I enjoy the romance in your answer, but I think you might underestimate the impact of total sensory deprivation up to that point... Vision would be almost hopeless in any event, and I'm not sure human sensations like those could occur, formed without any prior reference points.
I suspect the best we could hope for is something akin to confusion, which is probably why newborns have that look on their faces .
(2018-02-03, 12:04 AM)malf Wrote: I enjoy the romance in your answer, but I think you might underestimate the impact of total sensory deprivation up to that point... Vision would be almost hopeless in any event, and I'm not sure human sensations like those could occur, formed without any prior reference points.
I suspect the best we could hope for is something akin to confusion, which is probably why newborns have that look on their faces .
That's the point though. All we can do is suspect because we can't know. We cannot measure or quantify or observe directly what another human feels.
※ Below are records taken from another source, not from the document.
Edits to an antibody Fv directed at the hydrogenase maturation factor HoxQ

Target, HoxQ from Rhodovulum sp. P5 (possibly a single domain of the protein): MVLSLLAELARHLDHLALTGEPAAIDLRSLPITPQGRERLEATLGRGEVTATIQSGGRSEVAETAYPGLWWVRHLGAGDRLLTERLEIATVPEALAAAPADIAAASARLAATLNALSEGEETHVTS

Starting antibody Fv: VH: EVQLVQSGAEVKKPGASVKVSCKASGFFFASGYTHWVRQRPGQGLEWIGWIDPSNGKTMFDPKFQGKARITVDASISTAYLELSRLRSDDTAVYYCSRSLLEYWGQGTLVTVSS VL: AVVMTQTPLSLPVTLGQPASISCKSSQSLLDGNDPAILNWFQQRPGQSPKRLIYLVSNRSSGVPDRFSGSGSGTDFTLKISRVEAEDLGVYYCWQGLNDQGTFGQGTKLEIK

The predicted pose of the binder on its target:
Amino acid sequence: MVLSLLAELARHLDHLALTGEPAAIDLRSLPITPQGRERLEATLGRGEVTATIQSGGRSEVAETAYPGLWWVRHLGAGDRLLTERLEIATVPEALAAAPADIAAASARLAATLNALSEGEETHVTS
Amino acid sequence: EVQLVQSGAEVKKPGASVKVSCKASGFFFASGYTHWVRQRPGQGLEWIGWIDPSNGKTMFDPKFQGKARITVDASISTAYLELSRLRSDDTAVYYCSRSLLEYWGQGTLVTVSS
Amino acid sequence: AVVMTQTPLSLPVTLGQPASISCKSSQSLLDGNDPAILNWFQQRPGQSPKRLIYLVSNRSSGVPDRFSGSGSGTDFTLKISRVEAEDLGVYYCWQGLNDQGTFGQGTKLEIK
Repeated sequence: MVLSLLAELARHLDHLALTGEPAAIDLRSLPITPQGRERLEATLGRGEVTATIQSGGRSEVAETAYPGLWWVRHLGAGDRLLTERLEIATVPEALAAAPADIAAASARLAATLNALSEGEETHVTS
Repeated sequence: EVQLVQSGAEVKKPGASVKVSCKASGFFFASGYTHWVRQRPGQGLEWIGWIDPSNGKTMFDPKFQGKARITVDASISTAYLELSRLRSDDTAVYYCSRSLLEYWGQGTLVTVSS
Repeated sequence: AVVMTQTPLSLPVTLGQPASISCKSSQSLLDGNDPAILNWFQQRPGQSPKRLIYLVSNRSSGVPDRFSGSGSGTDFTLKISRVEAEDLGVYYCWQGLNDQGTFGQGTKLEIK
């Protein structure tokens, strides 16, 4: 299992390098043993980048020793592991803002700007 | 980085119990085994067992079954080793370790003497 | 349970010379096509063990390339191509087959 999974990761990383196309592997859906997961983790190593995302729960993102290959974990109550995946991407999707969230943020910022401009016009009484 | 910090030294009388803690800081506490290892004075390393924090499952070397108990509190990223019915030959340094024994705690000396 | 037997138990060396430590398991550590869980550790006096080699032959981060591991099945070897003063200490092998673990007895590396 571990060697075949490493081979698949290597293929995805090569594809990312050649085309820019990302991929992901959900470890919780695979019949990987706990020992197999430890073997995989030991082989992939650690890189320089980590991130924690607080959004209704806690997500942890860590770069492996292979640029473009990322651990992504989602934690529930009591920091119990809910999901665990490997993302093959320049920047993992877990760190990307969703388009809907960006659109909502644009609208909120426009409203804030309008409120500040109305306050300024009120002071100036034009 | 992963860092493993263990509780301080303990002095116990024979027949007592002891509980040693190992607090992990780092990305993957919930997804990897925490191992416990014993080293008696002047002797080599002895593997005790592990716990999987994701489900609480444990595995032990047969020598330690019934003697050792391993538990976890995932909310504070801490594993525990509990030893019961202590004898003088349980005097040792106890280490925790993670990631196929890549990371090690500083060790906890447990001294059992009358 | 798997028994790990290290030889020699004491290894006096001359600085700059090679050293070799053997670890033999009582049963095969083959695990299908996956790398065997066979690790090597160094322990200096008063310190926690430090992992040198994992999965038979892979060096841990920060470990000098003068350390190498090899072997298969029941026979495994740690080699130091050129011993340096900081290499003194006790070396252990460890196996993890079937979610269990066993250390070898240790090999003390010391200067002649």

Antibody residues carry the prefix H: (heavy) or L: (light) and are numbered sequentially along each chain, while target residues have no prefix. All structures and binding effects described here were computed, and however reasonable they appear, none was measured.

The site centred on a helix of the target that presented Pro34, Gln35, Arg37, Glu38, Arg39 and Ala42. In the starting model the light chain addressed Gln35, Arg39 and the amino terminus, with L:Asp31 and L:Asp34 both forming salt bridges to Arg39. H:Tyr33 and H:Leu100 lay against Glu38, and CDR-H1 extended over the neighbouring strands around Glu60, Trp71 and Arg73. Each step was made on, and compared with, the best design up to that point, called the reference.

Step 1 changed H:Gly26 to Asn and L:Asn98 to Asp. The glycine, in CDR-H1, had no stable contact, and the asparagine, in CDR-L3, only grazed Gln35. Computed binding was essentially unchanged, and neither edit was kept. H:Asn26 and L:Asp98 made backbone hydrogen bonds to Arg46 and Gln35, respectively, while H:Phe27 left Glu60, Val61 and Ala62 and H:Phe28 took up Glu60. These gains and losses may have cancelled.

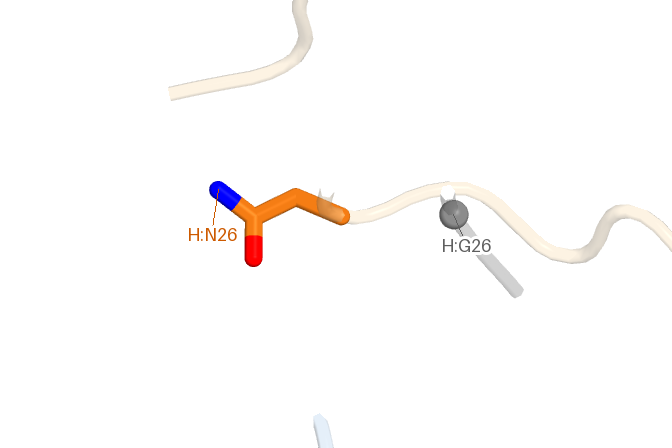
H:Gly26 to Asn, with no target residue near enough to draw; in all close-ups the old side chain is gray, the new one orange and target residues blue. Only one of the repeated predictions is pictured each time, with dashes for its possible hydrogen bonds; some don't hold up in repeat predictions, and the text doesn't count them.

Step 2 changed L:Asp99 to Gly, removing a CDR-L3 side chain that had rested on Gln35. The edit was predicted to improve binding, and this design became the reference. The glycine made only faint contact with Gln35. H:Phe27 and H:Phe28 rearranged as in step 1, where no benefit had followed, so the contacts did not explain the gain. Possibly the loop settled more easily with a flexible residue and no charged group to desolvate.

Also, there is a difference between human baby development and animals. Lambs seem to be able to see pretty well from the moment of birth. They can also walk with absolutely no previous experience of walking. I'm not really sure where you are going with your argument.
I do not make any clear distinction between mind and God. God is what mind becomes when it has passed beyond the scale of our comprehension.
Freeman Dyson
(This post was last modified: 2018-02-03, 12:18 AM by Kamarling.)